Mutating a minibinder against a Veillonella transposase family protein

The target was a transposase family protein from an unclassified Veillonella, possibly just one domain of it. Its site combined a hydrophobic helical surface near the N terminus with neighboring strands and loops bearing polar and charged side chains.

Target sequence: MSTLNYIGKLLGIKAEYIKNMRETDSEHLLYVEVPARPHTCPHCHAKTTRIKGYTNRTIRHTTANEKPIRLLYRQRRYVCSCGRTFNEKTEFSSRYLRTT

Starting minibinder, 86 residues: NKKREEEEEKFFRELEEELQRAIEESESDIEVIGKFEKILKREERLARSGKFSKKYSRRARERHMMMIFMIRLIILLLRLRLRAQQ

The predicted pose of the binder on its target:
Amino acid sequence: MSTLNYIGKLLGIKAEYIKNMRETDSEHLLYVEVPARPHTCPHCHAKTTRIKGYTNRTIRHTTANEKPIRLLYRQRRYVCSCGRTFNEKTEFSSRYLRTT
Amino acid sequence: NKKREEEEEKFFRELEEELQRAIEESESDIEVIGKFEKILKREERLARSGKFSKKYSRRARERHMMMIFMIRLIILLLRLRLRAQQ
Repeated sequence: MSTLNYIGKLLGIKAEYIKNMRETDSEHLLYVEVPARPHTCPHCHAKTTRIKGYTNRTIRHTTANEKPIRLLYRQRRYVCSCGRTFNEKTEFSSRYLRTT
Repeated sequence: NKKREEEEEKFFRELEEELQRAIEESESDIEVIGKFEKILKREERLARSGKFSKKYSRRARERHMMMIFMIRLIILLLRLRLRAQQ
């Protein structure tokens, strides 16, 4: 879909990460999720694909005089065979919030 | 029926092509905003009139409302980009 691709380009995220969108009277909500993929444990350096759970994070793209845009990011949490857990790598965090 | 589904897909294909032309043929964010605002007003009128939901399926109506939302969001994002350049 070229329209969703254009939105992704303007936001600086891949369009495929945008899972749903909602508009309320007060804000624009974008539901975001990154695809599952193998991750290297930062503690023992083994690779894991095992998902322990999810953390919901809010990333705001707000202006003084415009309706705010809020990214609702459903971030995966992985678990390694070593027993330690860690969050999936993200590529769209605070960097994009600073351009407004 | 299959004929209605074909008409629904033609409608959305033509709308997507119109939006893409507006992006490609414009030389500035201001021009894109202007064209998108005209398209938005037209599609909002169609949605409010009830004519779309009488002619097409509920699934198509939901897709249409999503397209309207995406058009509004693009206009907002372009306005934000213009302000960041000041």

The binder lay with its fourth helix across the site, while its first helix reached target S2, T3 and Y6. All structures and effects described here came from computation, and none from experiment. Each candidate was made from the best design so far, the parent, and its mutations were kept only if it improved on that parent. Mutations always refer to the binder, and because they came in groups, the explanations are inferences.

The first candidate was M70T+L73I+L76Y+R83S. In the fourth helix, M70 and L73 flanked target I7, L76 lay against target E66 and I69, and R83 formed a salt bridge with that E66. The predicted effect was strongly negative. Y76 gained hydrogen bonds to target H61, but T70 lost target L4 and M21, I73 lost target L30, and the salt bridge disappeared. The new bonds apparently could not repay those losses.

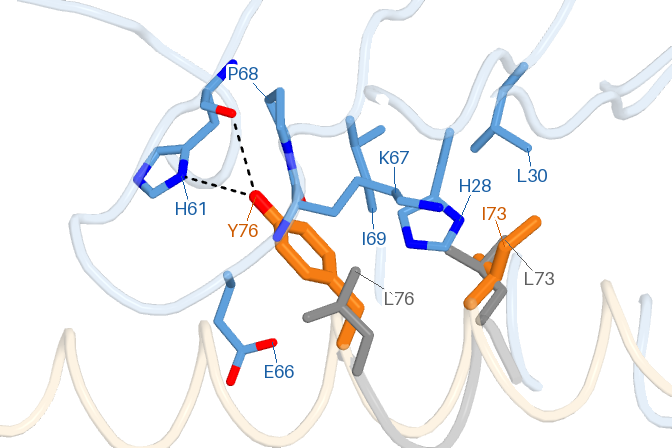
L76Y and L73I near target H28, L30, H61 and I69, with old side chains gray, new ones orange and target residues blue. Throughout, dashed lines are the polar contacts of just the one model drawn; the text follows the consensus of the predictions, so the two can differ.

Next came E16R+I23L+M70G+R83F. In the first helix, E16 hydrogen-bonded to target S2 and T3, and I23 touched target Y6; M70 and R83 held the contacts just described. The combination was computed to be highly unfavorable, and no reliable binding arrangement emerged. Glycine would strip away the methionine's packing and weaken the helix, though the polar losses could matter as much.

◆ **ABOUT THIS TASK**
In the entries above, count each line holding "Repeated" and report the total and nothing more.

◆ **SOLUTION TO THIS PROBLEM**
2